(Entries provided)

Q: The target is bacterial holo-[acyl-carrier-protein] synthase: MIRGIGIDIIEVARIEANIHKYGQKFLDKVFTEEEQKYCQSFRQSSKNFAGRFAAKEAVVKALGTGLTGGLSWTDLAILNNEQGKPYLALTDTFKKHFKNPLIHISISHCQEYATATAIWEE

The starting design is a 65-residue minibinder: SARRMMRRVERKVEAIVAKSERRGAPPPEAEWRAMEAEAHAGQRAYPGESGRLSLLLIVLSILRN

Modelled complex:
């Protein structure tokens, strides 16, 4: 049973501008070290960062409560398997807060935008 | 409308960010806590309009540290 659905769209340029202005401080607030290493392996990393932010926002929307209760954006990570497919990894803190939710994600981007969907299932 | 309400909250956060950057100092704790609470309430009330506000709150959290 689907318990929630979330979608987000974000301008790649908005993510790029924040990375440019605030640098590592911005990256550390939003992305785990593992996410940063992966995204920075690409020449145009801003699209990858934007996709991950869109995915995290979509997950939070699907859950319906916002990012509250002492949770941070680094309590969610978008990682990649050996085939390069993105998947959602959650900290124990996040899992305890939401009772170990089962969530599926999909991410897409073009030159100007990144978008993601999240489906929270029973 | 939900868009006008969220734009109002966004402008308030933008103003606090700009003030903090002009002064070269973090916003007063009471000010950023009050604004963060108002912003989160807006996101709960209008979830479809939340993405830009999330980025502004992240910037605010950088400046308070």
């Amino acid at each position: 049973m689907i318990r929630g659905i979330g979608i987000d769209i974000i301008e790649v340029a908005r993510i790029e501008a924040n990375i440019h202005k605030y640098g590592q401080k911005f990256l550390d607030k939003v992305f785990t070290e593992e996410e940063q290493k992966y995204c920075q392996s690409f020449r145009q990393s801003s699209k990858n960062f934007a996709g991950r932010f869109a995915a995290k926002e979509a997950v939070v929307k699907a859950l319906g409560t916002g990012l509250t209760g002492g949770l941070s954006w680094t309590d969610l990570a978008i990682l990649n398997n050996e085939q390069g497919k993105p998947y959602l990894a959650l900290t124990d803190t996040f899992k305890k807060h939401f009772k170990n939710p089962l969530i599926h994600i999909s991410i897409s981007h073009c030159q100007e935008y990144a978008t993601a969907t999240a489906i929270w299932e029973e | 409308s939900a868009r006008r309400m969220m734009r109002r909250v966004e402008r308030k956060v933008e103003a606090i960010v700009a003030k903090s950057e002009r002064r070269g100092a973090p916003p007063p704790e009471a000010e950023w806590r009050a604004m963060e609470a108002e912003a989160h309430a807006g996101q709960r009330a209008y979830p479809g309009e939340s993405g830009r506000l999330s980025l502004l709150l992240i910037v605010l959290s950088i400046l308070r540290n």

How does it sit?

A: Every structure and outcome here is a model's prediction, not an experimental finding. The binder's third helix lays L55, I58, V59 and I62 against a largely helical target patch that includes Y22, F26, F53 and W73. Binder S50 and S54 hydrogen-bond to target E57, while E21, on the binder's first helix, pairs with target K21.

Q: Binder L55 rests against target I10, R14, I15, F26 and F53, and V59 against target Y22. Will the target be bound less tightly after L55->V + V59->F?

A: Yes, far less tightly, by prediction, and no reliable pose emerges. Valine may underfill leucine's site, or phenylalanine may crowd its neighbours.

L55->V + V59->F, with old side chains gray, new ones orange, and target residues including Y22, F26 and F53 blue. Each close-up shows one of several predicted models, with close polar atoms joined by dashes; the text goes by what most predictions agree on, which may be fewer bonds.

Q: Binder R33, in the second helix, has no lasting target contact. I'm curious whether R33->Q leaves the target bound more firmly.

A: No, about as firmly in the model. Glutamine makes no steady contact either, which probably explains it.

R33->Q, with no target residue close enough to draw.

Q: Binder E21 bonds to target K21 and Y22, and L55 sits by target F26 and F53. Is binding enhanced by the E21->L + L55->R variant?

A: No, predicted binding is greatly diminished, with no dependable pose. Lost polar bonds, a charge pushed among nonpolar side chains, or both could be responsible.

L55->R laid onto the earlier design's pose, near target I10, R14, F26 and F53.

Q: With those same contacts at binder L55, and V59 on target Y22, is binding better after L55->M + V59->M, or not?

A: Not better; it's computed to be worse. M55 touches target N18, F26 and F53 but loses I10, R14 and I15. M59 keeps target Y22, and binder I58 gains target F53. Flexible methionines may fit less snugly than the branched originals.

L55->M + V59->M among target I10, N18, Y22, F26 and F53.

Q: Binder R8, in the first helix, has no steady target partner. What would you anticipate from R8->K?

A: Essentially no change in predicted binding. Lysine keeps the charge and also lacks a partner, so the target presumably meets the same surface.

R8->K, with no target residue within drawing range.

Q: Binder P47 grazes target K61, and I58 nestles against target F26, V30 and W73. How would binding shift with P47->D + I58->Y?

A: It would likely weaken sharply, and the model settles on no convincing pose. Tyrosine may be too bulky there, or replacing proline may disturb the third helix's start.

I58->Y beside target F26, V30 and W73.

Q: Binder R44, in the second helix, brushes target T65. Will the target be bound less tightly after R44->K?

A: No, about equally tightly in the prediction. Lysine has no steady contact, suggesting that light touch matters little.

(End Entries provided)
(Entries provided)

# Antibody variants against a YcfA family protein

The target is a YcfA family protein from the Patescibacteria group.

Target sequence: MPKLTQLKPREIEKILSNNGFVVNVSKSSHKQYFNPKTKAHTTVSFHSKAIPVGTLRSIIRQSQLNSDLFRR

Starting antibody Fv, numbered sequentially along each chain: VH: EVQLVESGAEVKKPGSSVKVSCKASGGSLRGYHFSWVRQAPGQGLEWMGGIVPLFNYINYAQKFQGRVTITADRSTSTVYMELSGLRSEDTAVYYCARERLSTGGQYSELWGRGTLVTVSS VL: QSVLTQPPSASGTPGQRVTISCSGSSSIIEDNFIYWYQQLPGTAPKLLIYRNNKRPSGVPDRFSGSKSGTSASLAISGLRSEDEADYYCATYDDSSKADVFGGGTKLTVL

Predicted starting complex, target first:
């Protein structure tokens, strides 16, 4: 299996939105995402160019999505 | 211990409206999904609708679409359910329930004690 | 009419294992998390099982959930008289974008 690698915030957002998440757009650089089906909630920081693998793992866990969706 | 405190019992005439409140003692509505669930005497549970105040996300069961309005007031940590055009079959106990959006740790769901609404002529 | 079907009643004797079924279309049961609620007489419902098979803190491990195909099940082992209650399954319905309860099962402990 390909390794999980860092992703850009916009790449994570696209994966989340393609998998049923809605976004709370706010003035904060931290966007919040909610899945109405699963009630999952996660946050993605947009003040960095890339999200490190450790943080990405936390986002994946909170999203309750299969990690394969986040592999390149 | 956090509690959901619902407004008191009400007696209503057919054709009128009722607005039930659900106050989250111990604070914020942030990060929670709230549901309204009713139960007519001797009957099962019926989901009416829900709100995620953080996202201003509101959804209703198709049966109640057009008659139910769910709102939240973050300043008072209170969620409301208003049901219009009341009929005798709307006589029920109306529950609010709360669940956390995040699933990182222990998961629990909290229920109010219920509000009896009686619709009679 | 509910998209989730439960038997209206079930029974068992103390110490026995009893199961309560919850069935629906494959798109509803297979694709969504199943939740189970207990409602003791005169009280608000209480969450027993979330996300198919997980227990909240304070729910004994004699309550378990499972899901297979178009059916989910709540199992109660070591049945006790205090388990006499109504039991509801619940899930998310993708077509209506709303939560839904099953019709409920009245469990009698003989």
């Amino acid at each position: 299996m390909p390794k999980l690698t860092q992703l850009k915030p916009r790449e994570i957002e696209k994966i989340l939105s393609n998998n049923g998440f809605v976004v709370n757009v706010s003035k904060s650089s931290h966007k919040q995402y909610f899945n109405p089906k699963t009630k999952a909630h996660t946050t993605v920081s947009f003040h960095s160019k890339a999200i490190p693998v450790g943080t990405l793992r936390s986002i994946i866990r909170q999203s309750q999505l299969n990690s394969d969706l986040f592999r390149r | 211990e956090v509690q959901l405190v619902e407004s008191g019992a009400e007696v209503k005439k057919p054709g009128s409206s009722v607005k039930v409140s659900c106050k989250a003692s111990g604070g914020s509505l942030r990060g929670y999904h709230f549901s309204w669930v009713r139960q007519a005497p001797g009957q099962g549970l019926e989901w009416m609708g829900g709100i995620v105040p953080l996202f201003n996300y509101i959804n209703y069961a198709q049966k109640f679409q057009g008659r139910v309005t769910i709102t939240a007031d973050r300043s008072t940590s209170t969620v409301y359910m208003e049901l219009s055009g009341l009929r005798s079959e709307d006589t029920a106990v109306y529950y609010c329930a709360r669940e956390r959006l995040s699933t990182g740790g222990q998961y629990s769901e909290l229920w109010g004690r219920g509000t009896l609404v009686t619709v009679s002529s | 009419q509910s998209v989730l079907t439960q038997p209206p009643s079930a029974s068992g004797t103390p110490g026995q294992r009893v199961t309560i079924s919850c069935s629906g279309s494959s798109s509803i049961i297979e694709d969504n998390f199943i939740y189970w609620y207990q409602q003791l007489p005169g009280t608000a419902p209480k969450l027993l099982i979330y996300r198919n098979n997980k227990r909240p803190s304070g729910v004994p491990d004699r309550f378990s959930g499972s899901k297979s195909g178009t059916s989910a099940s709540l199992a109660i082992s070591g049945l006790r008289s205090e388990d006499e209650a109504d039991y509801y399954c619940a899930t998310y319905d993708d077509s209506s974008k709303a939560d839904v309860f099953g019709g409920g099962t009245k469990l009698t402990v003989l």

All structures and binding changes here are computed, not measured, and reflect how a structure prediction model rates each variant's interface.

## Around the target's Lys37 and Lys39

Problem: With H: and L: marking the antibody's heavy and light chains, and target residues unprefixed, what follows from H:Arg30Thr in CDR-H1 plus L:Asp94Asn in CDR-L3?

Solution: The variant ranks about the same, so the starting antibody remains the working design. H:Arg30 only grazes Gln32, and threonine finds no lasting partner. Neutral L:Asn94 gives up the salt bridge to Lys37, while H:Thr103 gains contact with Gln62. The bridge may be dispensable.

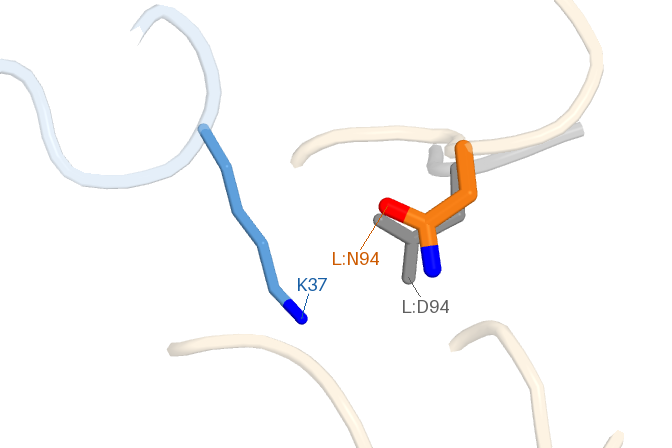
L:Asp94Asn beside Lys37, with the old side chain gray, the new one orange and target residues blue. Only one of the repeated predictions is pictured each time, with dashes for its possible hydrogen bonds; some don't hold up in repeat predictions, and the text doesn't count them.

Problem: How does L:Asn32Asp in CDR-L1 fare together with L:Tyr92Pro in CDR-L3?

(End Entries provided)

Exercise directions>
Taking the entries above, print exactly the lines starting at the line with "R8->K, with no" and ending at the line with "Q: Binder P47", both included.

Expected output>
R8->K, with no target residue within drawing range.

Q: Binder P47 grazes target K61, and I58 nestles against target F26, V30 and W73. How would binding shift with P47->D + I58->Y?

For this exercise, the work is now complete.